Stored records
^^^^^^^^^^^^^^^^
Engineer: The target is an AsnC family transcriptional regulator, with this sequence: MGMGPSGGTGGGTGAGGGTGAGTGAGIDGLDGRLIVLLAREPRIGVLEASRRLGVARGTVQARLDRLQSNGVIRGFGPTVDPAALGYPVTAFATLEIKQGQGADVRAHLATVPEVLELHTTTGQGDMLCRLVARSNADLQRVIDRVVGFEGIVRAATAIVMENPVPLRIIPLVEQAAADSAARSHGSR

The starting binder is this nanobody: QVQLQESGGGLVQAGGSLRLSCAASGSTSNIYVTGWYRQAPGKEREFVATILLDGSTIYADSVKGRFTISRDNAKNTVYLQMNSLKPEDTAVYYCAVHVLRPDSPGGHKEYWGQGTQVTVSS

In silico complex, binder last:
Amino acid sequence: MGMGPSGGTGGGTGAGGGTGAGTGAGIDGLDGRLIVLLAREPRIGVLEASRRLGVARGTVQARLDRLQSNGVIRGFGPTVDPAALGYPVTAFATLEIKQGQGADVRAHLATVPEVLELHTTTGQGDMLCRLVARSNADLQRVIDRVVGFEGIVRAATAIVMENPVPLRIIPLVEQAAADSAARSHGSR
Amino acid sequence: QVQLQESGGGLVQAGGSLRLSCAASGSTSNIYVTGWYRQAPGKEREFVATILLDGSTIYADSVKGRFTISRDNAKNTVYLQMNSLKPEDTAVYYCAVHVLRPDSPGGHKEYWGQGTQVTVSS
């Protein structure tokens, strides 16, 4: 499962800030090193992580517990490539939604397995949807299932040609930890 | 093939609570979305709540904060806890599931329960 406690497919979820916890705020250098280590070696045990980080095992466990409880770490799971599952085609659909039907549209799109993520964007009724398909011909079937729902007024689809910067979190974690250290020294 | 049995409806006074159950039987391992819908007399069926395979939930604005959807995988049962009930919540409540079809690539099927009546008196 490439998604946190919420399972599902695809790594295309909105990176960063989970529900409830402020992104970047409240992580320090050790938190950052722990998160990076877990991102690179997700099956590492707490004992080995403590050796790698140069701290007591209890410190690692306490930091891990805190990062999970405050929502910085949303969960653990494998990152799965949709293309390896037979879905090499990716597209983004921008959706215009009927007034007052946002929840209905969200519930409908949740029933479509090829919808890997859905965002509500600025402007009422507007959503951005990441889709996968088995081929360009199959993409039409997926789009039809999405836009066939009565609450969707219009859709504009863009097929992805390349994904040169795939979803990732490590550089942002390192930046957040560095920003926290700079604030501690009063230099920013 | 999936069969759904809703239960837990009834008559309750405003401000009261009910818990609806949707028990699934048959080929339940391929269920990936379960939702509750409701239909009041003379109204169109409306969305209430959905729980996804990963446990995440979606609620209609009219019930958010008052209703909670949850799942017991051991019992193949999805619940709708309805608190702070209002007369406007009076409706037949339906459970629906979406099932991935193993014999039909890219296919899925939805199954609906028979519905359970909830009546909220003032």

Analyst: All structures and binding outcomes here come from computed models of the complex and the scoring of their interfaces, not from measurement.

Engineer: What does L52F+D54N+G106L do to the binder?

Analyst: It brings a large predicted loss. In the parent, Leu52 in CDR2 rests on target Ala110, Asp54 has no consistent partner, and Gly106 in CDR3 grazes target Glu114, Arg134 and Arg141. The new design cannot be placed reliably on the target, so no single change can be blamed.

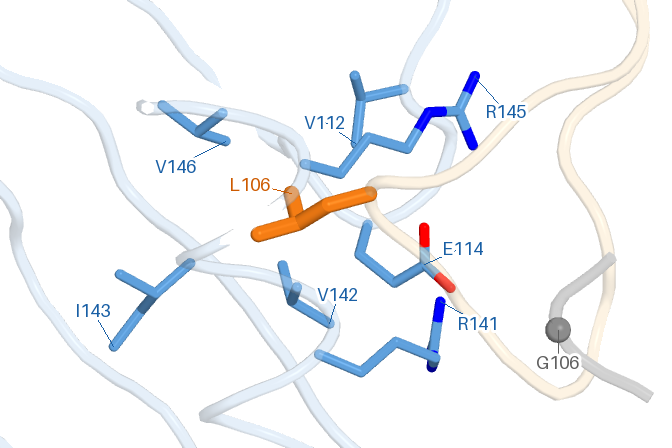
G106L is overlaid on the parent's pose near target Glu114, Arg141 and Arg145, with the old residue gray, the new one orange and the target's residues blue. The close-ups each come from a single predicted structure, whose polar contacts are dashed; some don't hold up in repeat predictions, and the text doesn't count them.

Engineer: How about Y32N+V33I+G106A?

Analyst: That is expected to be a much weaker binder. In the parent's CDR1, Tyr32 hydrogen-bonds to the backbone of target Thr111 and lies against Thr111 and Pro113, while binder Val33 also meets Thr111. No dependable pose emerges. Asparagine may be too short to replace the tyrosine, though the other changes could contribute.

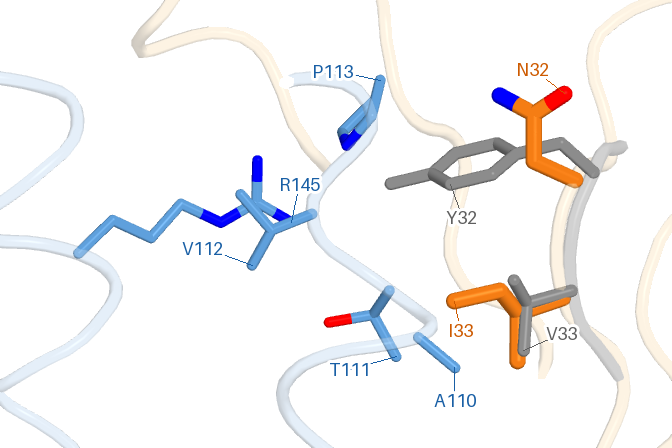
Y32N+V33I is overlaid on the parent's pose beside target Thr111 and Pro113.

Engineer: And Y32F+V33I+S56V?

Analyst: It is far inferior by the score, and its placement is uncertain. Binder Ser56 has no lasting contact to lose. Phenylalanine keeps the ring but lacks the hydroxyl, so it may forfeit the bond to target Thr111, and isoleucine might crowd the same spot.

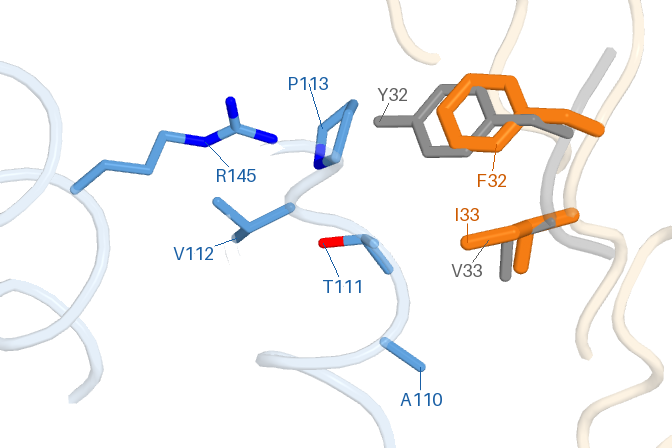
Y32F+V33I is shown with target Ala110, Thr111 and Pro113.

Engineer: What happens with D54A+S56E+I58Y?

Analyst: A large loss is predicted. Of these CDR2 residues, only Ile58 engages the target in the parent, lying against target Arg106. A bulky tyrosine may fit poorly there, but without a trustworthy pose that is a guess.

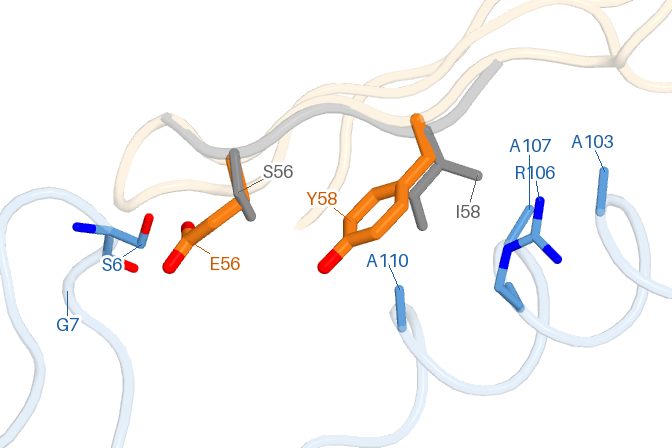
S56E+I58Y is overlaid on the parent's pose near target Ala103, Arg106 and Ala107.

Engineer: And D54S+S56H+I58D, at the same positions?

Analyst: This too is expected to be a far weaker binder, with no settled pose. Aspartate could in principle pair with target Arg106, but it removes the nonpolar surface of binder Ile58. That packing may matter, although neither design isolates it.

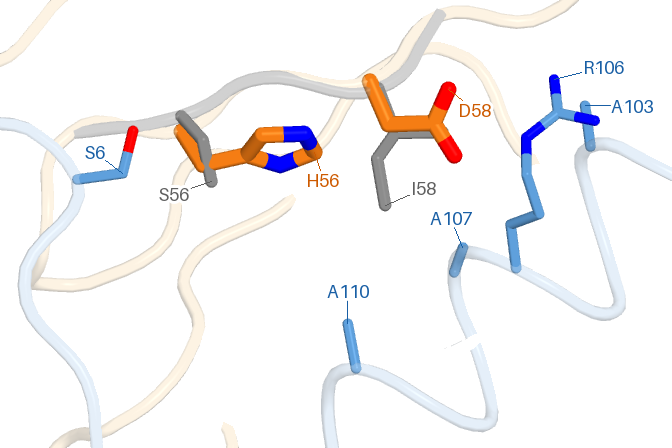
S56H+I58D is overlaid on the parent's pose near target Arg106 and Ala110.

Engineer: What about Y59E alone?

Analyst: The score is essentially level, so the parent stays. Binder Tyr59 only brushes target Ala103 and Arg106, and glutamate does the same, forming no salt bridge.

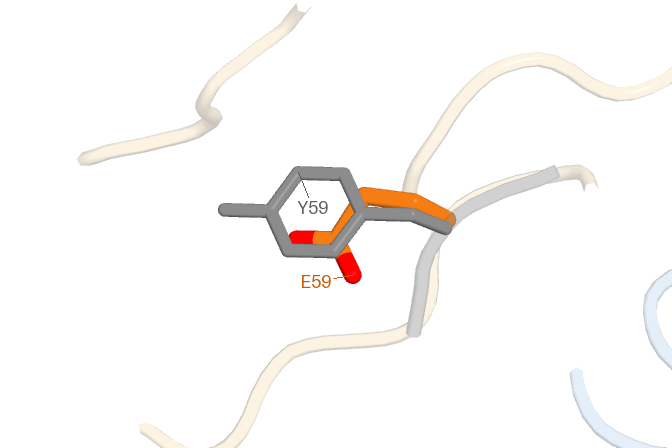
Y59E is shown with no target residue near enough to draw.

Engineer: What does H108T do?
^^^^^^^^^^^^^^^^
● **Your objective**
Omitting the pictures, copy each record above exactly as it stands.

● **Solution for this problem**
Engineer: The target is an AsnC family transcriptional regulator, with this sequence: MGMGPSGGTGGGTGAGGGTGAGTGAGIDGLDGRLIVLLAREPRIGVLEASRRLGVARGTVQARLDRLQSNGVIRGFGPTVDPAALGYPVTAFATLEIKQGQGADVRAHLATVPEVLELHTTTGQGDMLCRLVARSNADLQRVIDRVVGFEGIVRAATAIVMENPVPLRIIPLVEQAAADSAARSHGSR

The starting binder is this nanobody: QVQLQESGGGLVQAGGSLRLSCAASGSTSNIYVTGWYRQAPGKEREFVATILLDGSTIYADSVKGRFTISRDNAKNTVYLQMNSLKPEDTAVYYCAVHVLRPDSPGGHKEYWGQGTQVTVSS

In silico complex, binder last:
Amino acid sequence: MGMGPSGGTGGGTGAGGGTGAGTGAGIDGLDGRLIVLLAREPRIGVLEASRRLGVARGTVQARLDRLQSNGVIRGFGPTVDPAALGYPVTAFATLEIKQGQGADVRAHLATVPEVLELHTTTGQGDMLCRLVARSNADLQRVIDRVVGFEGIVRAATAIVMENPVPLRIIPLVEQAAADSAARSHGSR
Amino acid sequence: QVQLQESGGGLVQAGGSLRLSCAASGSTSNIYVTGWYRQAPGKEREFVATILLDGSTIYADSVKGRFTISRDNAKNTVYLQMNSLKPEDTAVYYCAVHVLRPDSPGGHKEYWGQGTQVTVSS
């Protein structure tokens, strides 16, 4: 499962800030090193992580517990490539939604397995949807299932040609930890 | 093939609570979305709540904060806890599931329960 406690497919979820916890705020250098280590070696045990980080095992466990409880770490799971599952085609659909039907549209799109993520964007009724398909011909079937729902007024689809910067979190974690250290020294 | 049995409806006074159950039987391992819908007399069926395979939930604005959807995988049962009930919540409540079809690539099927009546008196 490439998604946190919420399972599902695809790594295309909105990176960063989970529900409830402020992104970047409240992580320090050790938190950052722990998160990076877990991102690179997700099956590492707490004992080995403590050796790698140069701290007591209890410190690692306490930091891990805190990062999970405050929502910085949303969960653990494998990152799965949709293309390896037979879905090499990716597209983004921008959706215009009927007034007052946002929840209905969200519930409908949740029933479509090829919808890997859905965002509500600025402007009422507007959503951005990441889709996968088995081929360009199959993409039409997926789009039809999405836009066939009565609450969707219009859709504009863009097929992805390349994904040169795939979803990732490590550089942002390192930046957040560095920003926290700079604030501690009063230099920013 | 999936069969759904809703239960837990009834008559309750405003401000009261009910818990609806949707028990699934048959080929339940391929269920990936379960939702509750409701239909009041003379109204169109409306969305209430959905729980996804990963446990995440979606609620209609009219019930958010008052209703909670949850799942017991051991019992193949999805619940709708309805608190702070209002007369406007009076409706037949339906459970629906979406099932991935193993014999039909890219296919899925939805199954609906028979519905359970909830009546909220003032």

Analyst: All structures and binding outcomes here come from computed models of the complex and the scoring of their interfaces, not from measurement.

Engineer: What does L52F+D54N+G106L do to the binder?

Analyst: It brings a large predicted loss. In the parent, Leu52 in CDR2 rests on target Ala110, Asp54 has no consistent partner, and Gly106 in CDR3 grazes target Glu114, Arg134 and Arg141. The new design cannot be placed reliably on the target, so no single change can be blamed.

G106L is overlaid on the parent's pose near target Glu114, Arg141 and Arg145, with the old residue gray, the new one orange and the target's residues blue. The close-ups each come from a single predicted structure, whose polar contacts are dashed; some don't hold up in repeat predictions, and the text doesn't count them.

Engineer: How about Y32N+V33I+G106A?

Analyst: That is expected to be a much weaker binder. In the parent's CDR1, Tyr32 hydrogen-bonds to the backbone of target Thr111 and lies against Thr111 and Pro113, while binder Val33 also meets Thr111. No dependable pose emerges. Asparagine may be too short to replace the tyrosine, though the other changes could contribute.

Y32N+V33I is overlaid on the parent's pose beside target Thr111 and Pro113.

Engineer: And Y32F+V33I+S56V?

Analyst: It is far inferior by the score, and its placement is uncertain. Binder Ser56 has no lasting contact to lose. Phenylalanine keeps the ring but lacks the hydroxyl, so it may forfeit the bond to target Thr111, and isoleucine might crowd the same spot.

Y32F+V33I is shown with target Ala110, Thr111 and Pro113.

Engineer: What happens with D54A+S56E+I58Y?

Analyst: A large loss is predicted. Of these CDR2 residues, only Ile58 engages the target in the parent, lying against target Arg106. A bulky tyrosine may fit poorly there, but without a trustworthy pose that is a guess.

S56E+I58Y is overlaid on the parent's pose near target Ala103, Arg106 and Ala107.

Engineer: And D54S+S56H+I58D, at the same positions?

Analyst: This too is expected to be a far weaker binder, with no settled pose. Aspartate could in principle pair with target Arg106, but it removes the nonpolar surface of binder Ile58. That packing may matter, although neither design isolates it.

S56H+I58D is overlaid on the parent's pose near target Arg106 and Ala110.

Engineer: What about Y59E alone?

Analyst: The score is essentially level, so the parent stays. Binder Tyr59 only brushes target Ala103 and Arg106, and glutamate does the same, forming no salt bridge.

Y59E is shown with no target residue near enough to draw.

Engineer: What does H108T do?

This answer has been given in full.